# [What needs to be done]
Below are entries; count the lines containing the string "tryptophan". The answer is that number alone.

# [Raw data]

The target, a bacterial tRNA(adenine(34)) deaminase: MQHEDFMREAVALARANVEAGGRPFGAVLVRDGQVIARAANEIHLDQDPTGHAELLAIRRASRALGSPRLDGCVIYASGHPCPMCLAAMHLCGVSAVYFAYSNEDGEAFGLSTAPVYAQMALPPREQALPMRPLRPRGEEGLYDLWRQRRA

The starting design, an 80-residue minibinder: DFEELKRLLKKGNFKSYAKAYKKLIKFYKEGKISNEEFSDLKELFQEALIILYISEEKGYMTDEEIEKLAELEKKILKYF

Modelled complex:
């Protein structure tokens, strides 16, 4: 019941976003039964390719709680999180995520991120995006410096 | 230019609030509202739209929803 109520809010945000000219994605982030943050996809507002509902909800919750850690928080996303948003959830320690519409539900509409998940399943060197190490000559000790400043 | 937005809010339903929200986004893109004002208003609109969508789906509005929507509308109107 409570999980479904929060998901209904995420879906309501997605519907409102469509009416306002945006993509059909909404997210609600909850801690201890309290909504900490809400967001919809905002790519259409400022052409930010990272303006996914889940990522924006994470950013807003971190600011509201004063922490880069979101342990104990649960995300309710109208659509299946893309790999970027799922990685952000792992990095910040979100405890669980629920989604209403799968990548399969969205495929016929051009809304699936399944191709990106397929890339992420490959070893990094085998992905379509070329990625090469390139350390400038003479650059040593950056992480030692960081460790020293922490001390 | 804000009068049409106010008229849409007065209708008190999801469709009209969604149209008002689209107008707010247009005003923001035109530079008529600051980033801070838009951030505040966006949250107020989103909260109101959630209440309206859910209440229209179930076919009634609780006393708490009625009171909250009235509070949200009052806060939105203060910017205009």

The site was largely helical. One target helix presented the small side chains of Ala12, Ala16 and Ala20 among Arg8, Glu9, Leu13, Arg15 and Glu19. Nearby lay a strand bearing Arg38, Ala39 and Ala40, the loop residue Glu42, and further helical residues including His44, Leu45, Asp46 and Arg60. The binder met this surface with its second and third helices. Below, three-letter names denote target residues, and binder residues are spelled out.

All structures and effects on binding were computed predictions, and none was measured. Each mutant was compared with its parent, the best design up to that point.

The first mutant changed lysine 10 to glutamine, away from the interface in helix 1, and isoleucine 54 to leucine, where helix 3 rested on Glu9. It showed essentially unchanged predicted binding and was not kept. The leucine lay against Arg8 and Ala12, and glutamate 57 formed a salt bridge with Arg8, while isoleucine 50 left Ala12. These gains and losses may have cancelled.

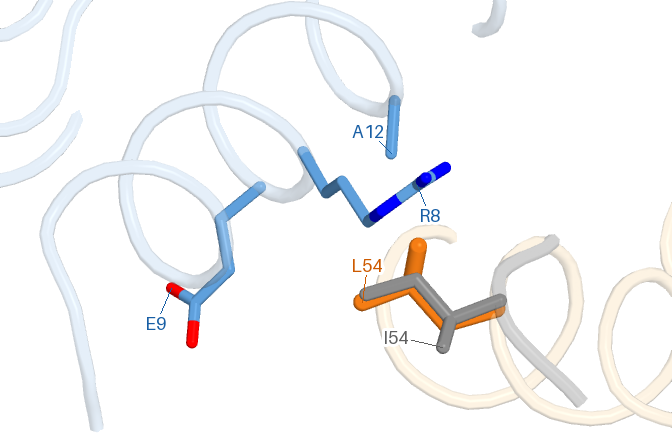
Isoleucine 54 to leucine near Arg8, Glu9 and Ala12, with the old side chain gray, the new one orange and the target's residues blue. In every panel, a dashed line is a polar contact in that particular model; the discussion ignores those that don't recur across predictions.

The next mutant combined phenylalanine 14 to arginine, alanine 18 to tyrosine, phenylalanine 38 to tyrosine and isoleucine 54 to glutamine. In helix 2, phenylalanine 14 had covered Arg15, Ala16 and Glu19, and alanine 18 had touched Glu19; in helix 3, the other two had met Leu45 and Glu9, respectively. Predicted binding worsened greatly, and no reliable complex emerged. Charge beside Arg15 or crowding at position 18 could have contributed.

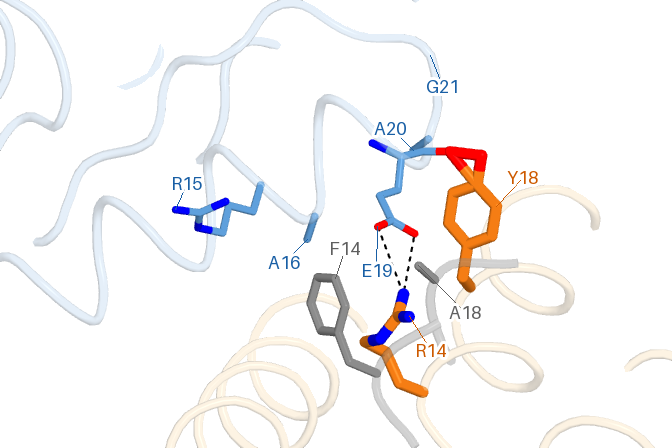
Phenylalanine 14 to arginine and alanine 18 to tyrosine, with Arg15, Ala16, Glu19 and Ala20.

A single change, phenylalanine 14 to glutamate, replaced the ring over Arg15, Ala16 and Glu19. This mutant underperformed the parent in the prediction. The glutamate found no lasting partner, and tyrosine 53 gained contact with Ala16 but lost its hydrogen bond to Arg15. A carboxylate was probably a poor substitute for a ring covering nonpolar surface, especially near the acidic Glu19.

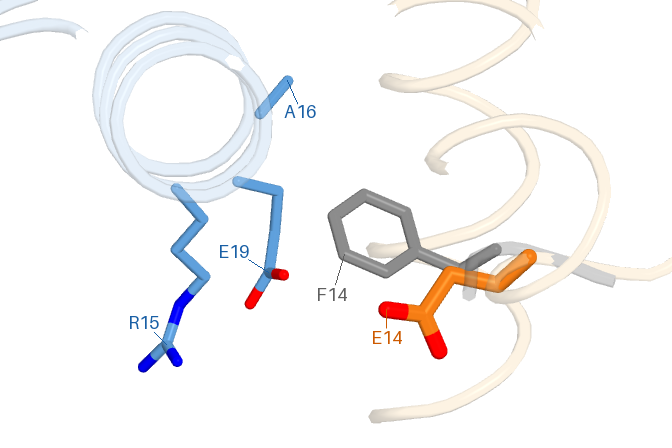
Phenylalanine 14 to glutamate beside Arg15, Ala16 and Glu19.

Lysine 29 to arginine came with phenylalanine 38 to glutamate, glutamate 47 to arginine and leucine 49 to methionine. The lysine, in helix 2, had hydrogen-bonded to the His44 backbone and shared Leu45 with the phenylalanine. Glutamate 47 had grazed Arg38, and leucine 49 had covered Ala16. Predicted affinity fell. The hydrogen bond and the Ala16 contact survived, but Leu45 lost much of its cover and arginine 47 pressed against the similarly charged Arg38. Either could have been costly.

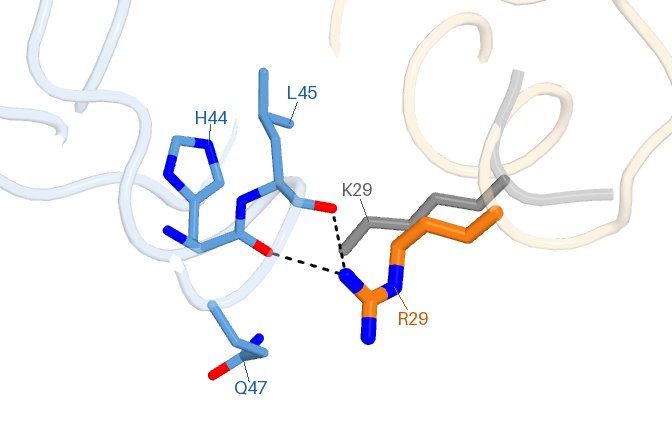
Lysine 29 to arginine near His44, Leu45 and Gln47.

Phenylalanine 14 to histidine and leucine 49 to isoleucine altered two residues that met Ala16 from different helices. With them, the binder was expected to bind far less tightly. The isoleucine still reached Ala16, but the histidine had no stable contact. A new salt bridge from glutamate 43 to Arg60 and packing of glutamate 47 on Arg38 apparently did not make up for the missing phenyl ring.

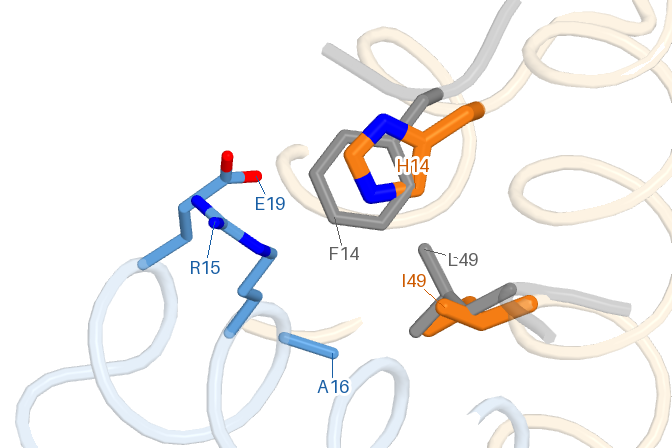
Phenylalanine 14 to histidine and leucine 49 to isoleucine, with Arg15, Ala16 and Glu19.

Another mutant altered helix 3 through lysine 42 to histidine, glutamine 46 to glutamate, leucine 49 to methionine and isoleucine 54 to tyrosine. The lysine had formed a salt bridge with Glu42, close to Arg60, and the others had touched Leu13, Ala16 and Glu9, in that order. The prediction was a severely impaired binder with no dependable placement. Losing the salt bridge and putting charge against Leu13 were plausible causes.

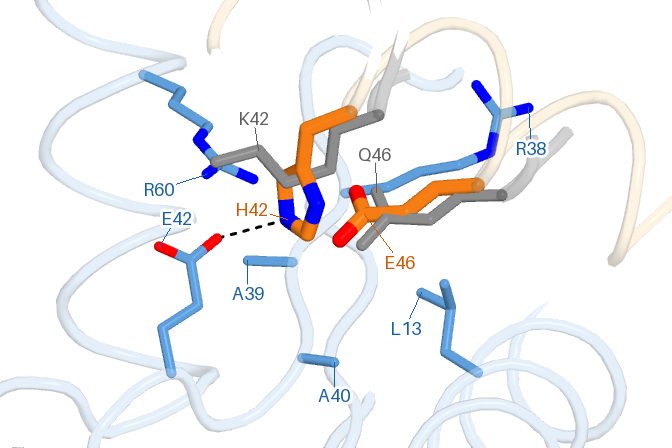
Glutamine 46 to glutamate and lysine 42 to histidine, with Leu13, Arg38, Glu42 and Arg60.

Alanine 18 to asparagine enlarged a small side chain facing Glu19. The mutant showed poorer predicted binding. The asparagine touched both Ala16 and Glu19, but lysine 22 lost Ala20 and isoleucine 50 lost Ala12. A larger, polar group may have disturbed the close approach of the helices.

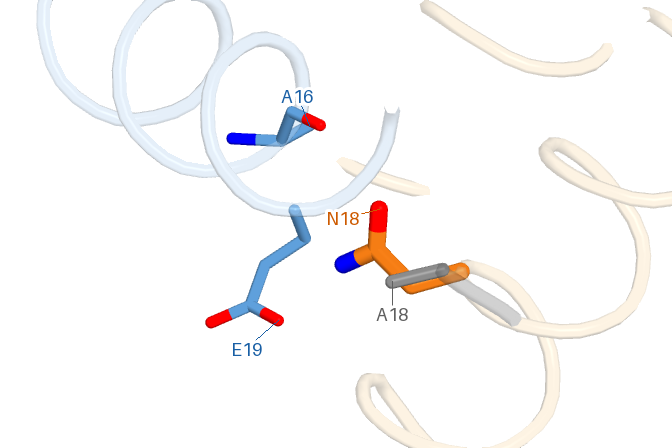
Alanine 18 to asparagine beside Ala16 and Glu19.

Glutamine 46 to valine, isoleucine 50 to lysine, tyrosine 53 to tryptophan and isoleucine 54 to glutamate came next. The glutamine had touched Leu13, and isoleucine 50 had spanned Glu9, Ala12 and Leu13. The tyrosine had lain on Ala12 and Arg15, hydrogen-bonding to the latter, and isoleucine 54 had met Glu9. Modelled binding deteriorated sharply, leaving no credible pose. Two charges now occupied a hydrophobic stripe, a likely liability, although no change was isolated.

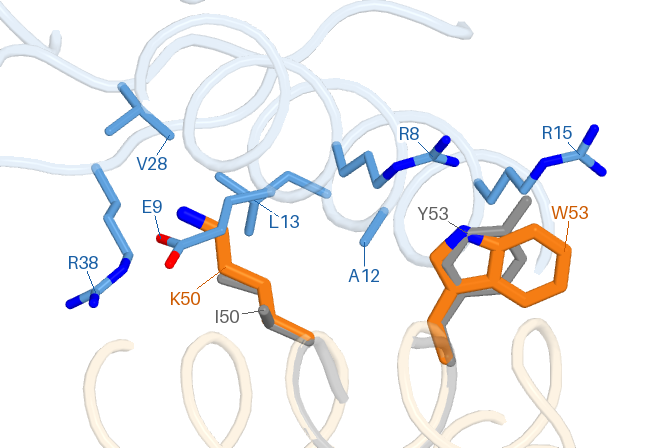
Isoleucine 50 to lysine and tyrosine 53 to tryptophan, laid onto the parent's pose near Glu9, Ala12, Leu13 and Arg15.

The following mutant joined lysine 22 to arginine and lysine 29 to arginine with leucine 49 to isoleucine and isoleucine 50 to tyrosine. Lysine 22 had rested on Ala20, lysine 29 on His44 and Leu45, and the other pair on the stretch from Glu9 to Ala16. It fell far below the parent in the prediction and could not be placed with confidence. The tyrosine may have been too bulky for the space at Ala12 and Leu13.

# [Worked solution]
2